Stefan Teichmann ist nicht nur Architekt und Immobilienmakler, sondern auch Visionär und bodenständig. Seit anderthalb Jahren investiert er viel Zeit und Geld, um Berlins Fußball-Landkarte endlich um einen Verein zu bereichern, der Hertha BSC und dem 1.FC Union Berlin in naher Zukunft das Wasser abgraben kann. Den „Club Italia 1980 Berlino“ hatte er im vergangenen Sommer in „Berlin United FC“ umbenannt und als erste Maßnahme einer fancy New Yorker Agentur die Domain der neuen Club-Website abgekauft. Öffentlichkeitswirksam wurde kolportiert, dass der kommende Big Player des NOFV hierfür stolze 1.500 € aus dem Ärmel schütteln konnte – nicht schlecht für einen Siebtligisten, dessen Konkurrenz für ähnliche Summen womöglich die gesamte Spielzeit durchfinanzieren musste.
Der Aufstieg mit Thomas „Icke“ Hässler an der Seitenlinie gelang in Folge mit spielerischer Leichtigkeit. Klar, dass es da nicht lange auf sich warten ließ, bis sich der Clubeigner mit seriösen Entwicklungsplänen an die Öffentlichkeit wandte, um Sponsoren für die Berlin-Liga mit kühnen Visionen zu ködern.
Nun ist also zu lesen, dass der Berlin United FC bis 2025 Aufstiege bis in die 3. Liga anpeilt, um 2026 in die zweite aufzusteigen und spätestens 2031 erstklassig spielen zu können. Und wenn man da schon einmal angelangt ist, dann kann man natürlich für die Spielzeit 2033/34 auch direkt das Ziel mit ausrufen, in der Champions League mitmischen zu wollen. Im eigenen Stadion – mit einer defensiv geplanten Kapazität von 80.000 – das bis dahin sicherlich irgendwo auf Berliner Stadtgebiet einen Platz gefunden hat. Bei erwarteten 100.000 Mitgliedern zu diesem Zeitpunkt dürfte es jedoch sehr schwer werden, dann auch Eintrittskarten für die Topspiele zu erhalten. Haben wir hier etwa einen ersten kleinen Planungsfehler von Herrn Teichmann offen gelegt?

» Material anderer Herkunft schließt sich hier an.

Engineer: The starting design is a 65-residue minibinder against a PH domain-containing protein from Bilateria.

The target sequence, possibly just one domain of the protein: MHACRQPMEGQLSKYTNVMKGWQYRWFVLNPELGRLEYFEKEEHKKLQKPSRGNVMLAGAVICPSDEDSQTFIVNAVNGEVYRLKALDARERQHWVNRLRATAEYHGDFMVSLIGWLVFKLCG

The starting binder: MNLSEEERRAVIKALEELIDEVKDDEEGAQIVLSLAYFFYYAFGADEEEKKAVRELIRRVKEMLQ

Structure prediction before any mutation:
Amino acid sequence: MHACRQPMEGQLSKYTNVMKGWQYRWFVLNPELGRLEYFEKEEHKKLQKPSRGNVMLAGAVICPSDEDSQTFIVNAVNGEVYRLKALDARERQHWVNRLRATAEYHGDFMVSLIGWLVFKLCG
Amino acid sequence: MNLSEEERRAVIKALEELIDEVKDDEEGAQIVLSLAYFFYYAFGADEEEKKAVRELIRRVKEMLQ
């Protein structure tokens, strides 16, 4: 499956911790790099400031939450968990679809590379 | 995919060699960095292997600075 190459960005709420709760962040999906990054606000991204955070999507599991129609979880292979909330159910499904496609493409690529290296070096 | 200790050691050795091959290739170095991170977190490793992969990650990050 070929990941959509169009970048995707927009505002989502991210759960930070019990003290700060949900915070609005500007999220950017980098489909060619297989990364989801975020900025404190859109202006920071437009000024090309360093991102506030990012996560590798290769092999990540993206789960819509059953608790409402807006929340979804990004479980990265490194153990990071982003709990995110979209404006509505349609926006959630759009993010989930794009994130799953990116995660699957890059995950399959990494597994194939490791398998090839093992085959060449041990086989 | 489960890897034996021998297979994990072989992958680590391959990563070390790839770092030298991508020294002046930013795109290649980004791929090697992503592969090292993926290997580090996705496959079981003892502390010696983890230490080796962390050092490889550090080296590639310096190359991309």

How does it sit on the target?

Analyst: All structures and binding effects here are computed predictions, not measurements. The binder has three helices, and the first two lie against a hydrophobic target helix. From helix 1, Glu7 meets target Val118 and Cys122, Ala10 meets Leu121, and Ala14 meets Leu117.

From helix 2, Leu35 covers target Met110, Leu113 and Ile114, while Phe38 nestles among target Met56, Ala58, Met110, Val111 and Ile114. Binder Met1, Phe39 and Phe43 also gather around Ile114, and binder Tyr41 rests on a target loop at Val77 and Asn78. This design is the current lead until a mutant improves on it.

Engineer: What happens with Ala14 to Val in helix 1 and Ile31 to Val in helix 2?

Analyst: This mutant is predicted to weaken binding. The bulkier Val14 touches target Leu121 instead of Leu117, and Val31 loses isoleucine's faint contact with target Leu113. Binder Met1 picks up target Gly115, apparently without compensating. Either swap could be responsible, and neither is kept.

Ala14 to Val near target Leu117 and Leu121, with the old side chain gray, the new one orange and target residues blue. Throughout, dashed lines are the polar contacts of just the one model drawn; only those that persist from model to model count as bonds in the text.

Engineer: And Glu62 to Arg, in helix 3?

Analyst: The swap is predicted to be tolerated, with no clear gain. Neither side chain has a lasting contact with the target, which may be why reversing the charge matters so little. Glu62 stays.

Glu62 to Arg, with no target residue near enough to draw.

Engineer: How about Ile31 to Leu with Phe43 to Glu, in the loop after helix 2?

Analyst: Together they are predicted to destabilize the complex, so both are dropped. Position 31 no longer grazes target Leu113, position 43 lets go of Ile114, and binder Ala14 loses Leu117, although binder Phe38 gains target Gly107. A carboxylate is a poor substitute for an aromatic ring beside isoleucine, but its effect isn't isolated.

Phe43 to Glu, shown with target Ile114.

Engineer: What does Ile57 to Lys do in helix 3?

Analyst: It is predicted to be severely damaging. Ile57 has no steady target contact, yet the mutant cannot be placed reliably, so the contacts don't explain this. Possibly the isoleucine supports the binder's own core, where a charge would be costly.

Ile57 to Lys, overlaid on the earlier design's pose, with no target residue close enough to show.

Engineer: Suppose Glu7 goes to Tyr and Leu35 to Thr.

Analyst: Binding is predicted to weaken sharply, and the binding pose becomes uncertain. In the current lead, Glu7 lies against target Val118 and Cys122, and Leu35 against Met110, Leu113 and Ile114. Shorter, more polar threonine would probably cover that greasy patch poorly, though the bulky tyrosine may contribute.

Vermutlich hat jeder erwachsene Mensch, der sich im Vollbesitz seiner geistigen Fähigkeiten befindet, an dieser Stelle bereits Bauchschmerzen, während jeder Fußballfan, der in seiner Jugend steile „Anstoß 3“-Karrieren hingelegt hat, vielleicht auch ein wenig Empathie für Stefan T. empfindet. Hat ja damals schließlich auch geklappt – mit Pulle Pfullendorf und 120.000 enthusiastischen Fans im Rücken ganz Europa erobern!

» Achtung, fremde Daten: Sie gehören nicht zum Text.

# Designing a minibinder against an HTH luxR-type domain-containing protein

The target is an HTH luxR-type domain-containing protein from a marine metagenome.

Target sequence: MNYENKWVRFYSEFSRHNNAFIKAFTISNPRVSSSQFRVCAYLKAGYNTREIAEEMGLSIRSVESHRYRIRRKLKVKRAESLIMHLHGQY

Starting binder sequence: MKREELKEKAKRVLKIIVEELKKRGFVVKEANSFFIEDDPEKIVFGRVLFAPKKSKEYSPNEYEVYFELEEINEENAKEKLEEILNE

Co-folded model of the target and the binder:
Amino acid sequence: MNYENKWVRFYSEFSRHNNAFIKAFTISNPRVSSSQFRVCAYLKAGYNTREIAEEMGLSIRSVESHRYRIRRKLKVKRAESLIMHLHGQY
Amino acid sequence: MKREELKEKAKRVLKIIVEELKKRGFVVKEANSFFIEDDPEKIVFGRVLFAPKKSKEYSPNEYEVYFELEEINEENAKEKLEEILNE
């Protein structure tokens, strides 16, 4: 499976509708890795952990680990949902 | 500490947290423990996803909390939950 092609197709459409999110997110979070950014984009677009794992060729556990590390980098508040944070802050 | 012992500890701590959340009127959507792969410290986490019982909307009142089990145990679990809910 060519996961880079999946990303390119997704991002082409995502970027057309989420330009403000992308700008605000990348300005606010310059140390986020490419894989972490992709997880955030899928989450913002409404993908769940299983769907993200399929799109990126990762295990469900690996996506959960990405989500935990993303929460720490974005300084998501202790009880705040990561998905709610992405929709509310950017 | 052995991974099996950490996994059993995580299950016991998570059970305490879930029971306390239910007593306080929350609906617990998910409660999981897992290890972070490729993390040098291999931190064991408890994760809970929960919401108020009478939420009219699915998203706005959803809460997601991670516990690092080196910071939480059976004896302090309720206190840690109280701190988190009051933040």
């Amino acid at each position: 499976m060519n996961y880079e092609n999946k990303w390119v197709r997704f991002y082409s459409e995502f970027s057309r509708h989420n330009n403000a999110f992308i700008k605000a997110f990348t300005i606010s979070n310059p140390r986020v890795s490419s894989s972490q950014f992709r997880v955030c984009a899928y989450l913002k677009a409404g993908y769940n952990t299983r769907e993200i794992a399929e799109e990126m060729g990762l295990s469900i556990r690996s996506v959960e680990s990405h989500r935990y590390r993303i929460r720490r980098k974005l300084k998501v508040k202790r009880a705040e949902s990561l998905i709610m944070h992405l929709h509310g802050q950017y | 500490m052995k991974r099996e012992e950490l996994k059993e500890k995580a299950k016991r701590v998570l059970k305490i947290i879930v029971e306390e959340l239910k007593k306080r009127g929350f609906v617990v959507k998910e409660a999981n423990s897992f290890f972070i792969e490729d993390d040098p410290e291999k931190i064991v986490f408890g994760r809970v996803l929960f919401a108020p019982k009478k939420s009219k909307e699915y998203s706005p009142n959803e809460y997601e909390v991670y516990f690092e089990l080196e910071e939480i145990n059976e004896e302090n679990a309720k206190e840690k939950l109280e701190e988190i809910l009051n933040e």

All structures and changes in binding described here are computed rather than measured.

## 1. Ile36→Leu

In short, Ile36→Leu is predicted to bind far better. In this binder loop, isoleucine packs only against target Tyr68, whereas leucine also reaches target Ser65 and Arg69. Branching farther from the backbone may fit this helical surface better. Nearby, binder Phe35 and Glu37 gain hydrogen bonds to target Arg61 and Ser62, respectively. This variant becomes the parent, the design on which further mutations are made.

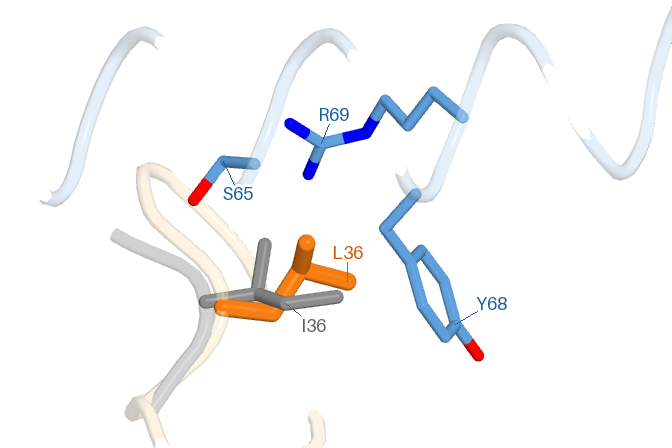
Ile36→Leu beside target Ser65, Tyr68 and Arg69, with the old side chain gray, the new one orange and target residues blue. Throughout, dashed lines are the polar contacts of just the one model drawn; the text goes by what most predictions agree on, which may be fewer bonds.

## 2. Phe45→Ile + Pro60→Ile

Ferner moniert Teichmann, dass man in Madrid und Paris nur Kopfschütteln ernten würde, spräche man dortige Fußballfans auf „Hertha“ an. Andersherum würden aber etliche Berliner Kinder mit Paris St. Germain- oder Real Madrid-Klamotten über die Schulhöfe schlendern. Es sei endlich an der Zeit, eine Fußballmarke zu etablieren, die man europaweit mit der Hauptstadtregion in Verbindung bringen und stolz zur Schau tragen würde. Hierfür ist Berlin allein aber nun wirklich viel zu klein, weswegen Teichmann, der Fuchs, nicht nur die stinkende Hauptstadt, sondern auch noch die gesamte tote Region drumherum emotional mit ins Boot holen mag, um das große Projekt mit viel Rückenwind anzuschieben. Nur folgerichtig also, dass das neu geschaffene Vereinslogo nicht nur der Berliner Bär, sondern auch der stolze Brandenburgische Adler ziert.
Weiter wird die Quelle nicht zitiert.